▸ **TASK BRIEF**
Below are entries; output exactly the lines from the one with "Binder Val47, in" to the one with "## 5. p.Ile45Asn", both included, and nothing else.

RECORDS TO USE below:

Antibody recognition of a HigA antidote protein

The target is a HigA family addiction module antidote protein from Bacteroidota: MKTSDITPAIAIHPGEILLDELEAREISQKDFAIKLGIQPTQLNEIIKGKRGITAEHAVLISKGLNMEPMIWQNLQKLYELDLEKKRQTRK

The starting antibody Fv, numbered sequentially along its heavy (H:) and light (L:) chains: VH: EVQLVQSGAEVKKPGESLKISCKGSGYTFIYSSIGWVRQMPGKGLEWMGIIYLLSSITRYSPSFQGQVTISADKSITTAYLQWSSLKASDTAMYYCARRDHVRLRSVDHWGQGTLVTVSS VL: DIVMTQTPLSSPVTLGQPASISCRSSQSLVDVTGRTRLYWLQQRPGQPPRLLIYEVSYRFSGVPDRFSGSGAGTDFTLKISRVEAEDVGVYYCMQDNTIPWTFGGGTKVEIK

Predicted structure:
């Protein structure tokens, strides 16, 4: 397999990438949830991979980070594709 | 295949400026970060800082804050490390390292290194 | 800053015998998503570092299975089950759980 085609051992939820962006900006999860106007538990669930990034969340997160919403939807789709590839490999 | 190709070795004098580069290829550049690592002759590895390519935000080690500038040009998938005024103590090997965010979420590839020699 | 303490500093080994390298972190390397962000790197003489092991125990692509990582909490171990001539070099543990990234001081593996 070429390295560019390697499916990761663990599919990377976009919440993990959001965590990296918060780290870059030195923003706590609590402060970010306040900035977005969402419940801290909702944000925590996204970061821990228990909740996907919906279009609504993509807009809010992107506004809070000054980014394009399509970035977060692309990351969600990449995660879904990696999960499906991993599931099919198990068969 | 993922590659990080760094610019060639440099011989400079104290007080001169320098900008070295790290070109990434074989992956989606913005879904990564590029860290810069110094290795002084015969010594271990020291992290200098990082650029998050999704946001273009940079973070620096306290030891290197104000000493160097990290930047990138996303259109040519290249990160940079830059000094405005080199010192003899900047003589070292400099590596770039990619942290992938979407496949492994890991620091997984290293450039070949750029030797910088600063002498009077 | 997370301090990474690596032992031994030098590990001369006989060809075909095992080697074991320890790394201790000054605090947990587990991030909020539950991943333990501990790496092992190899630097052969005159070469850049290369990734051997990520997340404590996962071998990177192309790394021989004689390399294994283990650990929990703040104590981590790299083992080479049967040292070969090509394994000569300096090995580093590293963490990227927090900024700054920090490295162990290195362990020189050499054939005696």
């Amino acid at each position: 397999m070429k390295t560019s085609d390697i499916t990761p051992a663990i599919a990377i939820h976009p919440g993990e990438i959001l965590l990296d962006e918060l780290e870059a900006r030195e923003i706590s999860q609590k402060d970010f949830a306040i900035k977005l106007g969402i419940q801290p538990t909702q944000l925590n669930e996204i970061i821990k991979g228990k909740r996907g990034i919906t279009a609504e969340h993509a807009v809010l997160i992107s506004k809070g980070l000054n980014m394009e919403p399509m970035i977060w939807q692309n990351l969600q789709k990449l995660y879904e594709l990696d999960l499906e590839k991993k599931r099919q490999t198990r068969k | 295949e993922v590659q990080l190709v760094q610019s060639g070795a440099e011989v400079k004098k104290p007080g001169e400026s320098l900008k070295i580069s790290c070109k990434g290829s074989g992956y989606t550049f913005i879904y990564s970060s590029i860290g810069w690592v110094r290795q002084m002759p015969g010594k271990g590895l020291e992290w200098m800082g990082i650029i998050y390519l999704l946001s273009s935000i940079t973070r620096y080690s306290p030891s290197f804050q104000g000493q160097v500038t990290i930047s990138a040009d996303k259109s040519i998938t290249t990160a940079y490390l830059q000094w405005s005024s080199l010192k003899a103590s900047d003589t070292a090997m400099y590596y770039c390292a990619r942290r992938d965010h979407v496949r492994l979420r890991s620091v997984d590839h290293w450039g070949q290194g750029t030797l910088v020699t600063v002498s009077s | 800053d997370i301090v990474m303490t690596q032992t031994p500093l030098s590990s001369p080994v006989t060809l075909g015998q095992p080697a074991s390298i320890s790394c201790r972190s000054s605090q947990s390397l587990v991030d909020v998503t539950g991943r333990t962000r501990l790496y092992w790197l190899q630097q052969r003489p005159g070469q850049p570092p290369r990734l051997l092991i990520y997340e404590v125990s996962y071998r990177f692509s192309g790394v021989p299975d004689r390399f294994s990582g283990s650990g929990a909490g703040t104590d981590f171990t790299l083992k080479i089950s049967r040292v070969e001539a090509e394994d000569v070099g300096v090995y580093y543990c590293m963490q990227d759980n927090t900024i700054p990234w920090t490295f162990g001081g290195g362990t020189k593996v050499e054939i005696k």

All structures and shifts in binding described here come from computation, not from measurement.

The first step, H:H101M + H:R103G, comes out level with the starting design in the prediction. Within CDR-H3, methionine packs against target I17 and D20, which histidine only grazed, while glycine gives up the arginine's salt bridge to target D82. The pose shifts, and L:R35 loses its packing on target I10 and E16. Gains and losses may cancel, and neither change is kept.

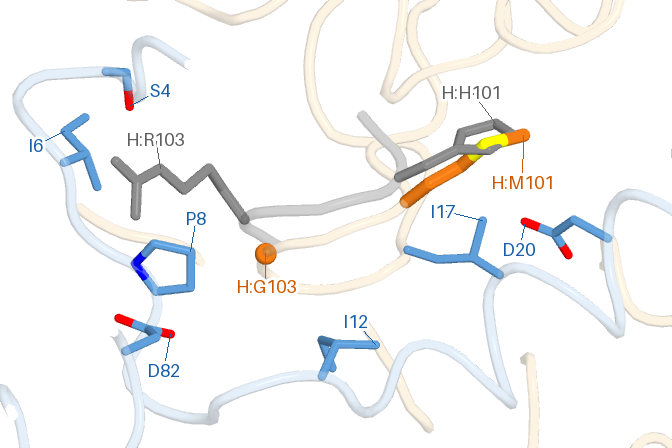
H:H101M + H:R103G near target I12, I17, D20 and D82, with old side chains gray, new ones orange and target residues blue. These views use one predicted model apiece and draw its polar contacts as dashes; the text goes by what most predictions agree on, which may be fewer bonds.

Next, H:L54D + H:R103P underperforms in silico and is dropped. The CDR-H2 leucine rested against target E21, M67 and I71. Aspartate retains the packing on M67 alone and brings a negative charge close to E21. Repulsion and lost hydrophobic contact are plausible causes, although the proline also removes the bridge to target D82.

End of RECORDS TO USE.
RECORDS TO USE below:

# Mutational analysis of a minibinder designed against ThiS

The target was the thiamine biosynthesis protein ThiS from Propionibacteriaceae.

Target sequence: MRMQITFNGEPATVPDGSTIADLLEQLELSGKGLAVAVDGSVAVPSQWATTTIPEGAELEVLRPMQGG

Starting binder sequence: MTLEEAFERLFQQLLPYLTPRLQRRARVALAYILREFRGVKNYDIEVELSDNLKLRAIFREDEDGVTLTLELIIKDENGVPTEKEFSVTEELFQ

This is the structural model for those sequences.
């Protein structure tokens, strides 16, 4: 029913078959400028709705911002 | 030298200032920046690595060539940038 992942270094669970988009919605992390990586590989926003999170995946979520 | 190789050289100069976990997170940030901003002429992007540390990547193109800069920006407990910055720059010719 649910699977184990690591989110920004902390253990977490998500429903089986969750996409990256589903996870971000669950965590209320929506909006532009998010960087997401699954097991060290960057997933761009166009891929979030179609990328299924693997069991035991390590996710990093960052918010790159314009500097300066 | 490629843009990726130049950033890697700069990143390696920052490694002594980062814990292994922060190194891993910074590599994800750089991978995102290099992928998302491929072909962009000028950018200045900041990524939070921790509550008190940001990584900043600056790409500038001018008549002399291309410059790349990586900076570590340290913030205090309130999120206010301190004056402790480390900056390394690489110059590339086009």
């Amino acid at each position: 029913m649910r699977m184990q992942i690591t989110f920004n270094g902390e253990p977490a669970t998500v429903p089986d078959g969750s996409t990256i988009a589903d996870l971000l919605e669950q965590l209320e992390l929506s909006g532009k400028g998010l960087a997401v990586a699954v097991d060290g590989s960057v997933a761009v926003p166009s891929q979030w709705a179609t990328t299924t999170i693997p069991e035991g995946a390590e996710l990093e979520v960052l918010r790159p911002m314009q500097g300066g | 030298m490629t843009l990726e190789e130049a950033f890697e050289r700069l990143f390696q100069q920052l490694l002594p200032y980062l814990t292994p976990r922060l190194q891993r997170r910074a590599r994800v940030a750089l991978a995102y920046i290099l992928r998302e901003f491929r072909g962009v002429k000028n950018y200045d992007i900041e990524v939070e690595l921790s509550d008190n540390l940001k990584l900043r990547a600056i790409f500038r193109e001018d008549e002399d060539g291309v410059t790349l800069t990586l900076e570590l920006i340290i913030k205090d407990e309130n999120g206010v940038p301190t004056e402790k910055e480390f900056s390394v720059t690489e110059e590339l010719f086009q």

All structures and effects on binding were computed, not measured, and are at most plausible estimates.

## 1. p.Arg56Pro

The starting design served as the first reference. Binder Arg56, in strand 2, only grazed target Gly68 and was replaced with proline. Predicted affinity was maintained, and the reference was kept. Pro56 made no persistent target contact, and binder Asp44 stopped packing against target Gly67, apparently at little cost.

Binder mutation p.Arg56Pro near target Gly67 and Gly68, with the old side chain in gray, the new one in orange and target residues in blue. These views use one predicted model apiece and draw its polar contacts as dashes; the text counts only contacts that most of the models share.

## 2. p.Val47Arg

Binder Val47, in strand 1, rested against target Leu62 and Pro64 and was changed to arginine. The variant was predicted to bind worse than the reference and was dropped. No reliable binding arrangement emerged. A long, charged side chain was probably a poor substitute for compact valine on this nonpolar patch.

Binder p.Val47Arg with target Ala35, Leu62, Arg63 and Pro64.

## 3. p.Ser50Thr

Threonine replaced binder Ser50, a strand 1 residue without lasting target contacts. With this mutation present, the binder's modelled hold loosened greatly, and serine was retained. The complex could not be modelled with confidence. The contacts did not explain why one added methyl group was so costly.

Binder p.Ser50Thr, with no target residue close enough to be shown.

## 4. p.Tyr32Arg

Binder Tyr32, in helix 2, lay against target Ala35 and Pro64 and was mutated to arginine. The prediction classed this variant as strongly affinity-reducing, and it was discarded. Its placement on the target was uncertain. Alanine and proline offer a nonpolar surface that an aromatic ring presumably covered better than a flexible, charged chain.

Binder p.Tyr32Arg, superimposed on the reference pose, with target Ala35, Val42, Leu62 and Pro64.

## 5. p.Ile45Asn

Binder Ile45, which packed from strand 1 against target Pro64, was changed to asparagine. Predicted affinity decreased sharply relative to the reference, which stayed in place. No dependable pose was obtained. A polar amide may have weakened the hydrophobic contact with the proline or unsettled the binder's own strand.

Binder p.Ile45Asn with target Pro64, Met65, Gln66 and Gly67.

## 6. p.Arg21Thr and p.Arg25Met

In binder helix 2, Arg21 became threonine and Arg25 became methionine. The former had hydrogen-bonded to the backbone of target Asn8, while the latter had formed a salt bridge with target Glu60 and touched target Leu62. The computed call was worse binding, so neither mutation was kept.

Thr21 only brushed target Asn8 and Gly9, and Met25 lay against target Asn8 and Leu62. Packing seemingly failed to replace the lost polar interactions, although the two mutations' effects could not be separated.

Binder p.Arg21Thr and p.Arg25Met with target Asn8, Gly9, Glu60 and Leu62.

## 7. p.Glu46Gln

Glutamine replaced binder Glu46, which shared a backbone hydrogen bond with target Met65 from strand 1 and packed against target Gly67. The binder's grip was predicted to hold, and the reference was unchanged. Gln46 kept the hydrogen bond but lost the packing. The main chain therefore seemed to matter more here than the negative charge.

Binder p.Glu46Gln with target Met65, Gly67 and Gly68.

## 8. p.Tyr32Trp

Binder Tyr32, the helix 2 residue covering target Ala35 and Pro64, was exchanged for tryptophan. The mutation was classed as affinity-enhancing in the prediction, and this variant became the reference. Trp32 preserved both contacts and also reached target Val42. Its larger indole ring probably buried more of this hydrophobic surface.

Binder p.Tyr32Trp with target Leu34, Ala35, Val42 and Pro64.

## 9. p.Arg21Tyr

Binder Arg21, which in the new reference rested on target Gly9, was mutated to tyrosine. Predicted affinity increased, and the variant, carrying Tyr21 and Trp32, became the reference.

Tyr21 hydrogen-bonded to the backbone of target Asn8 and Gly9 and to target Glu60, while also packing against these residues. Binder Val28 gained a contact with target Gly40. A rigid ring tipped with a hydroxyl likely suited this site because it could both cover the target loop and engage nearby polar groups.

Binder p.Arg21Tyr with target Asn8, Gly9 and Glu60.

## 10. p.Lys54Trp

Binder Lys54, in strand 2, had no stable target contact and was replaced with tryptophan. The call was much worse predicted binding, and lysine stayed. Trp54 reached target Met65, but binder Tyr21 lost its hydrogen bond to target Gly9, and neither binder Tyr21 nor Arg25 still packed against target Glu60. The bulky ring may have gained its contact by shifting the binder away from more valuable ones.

End of RECORDS TO USE.
RECORDS TO USE below:

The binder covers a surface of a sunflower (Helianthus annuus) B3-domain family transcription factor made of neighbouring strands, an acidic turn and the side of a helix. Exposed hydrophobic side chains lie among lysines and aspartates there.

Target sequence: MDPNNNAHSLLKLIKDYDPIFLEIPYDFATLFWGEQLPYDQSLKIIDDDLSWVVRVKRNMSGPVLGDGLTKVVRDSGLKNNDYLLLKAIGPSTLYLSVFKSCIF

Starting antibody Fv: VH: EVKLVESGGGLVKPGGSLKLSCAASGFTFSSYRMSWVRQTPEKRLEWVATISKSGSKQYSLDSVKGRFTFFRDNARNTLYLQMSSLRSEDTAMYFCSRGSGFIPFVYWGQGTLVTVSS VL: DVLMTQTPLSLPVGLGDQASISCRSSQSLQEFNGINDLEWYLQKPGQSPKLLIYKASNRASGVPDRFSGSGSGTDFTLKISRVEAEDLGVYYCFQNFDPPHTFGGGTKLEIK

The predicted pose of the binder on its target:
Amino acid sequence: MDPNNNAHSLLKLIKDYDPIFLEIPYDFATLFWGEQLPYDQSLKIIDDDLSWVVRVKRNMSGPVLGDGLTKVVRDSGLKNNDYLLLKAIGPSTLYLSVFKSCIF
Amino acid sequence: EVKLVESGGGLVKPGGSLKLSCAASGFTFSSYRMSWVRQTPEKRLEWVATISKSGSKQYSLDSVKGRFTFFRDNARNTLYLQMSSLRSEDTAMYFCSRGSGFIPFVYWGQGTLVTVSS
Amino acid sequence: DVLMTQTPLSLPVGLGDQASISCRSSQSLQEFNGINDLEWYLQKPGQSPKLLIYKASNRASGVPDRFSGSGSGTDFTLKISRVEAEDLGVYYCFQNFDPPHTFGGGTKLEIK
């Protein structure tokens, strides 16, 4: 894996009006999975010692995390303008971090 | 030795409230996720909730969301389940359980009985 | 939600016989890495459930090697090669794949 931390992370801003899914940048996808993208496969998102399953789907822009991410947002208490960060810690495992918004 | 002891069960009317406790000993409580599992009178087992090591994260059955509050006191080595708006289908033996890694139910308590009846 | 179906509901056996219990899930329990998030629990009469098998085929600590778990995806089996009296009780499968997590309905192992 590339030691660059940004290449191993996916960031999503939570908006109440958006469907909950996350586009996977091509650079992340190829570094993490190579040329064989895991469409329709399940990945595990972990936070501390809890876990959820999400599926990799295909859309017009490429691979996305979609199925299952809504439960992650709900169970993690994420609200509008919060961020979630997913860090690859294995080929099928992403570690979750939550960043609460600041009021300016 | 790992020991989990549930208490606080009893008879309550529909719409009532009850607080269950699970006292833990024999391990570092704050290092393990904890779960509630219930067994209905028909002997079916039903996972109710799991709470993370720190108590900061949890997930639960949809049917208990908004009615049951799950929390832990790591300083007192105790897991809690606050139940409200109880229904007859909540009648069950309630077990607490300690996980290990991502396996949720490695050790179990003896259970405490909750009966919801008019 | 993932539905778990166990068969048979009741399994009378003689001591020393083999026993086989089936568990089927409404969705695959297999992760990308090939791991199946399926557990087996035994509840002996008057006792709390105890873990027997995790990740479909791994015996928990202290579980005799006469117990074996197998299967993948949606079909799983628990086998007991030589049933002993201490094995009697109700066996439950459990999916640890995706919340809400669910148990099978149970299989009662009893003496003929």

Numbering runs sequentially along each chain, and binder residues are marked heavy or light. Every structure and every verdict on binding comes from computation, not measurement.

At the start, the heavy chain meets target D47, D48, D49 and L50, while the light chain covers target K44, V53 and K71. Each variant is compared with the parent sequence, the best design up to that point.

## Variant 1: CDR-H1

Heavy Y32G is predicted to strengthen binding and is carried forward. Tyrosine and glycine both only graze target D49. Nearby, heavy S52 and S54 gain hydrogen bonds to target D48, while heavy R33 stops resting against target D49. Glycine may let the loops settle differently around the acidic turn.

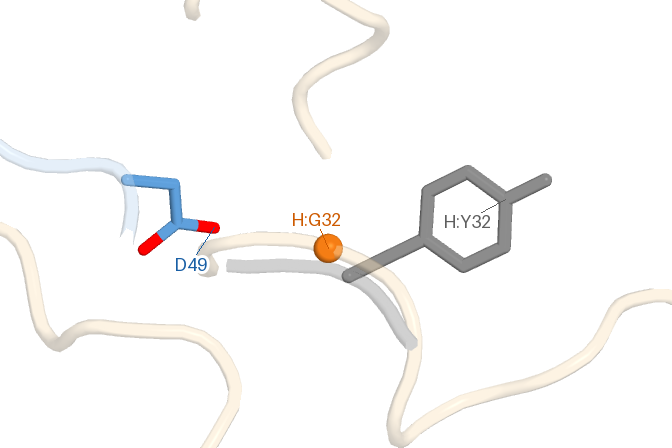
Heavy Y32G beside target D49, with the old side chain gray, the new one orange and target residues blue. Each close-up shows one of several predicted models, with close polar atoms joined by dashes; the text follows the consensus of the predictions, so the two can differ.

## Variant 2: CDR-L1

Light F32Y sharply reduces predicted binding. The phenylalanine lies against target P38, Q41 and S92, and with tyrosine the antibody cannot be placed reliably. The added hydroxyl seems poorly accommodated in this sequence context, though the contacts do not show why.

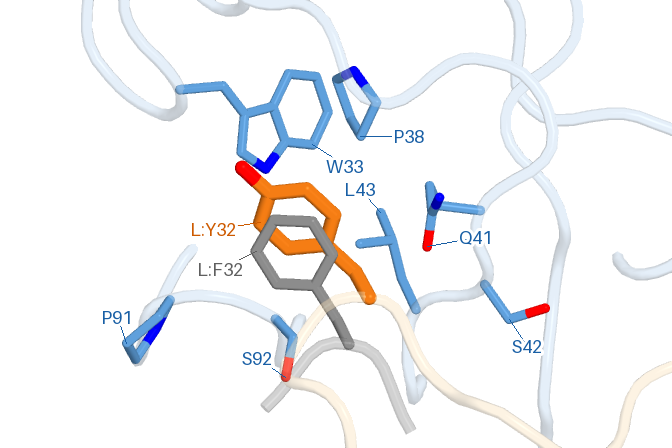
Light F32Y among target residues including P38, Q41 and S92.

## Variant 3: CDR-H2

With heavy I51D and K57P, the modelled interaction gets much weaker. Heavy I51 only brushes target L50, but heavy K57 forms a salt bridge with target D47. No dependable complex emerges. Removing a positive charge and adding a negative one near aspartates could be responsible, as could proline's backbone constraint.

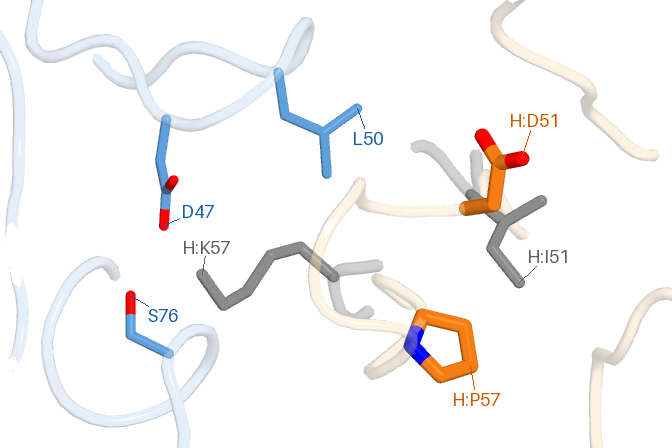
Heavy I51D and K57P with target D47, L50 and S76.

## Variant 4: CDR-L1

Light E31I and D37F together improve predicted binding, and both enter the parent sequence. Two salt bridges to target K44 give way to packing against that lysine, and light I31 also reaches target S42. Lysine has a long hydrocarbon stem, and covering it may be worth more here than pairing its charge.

End of RECORDS TO USE.

▸ **SOLUTION**
Binder Val47, in strand 1, rested against target Leu62 and Pro64 and was changed to arginine. The variant was predicted to bind worse than the reference and was dropped. No reliable binding arrangement emerged. A long, charged side chain was probably a poor substitute for compact valine on this nonpolar patch.

Binder p.Val47Arg with target Ala35, Leu62, Arg63 and Pro64.

## 3. p.Ser50Thr

Threonine replaced binder Ser50, a strand 1 residue without lasting target contacts. With this mutation present, the binder's modelled hold loosened greatly, and serine was retained. The complex could not be modelled with confidence. The contacts did not explain why one added methyl group was so costly.

Binder p.Ser50Thr, with no target residue close enough to be shown.

## 4. p.Tyr32Arg

Binder Tyr32, in helix 2, lay against target Ala35 and Pro64 and was mutated to arginine. The prediction classed this variant as strongly affinity-reducing, and it was discarded. Its placement on the target was uncertain. Alanine and proline offer a nonpolar surface that an aromatic ring presumably covered better than a flexible, charged chain.

Binder p.Tyr32Arg, superimposed on the reference pose, with target Ala35, Val42, Leu62 and Pro64.

## 5. p.Ile45Asn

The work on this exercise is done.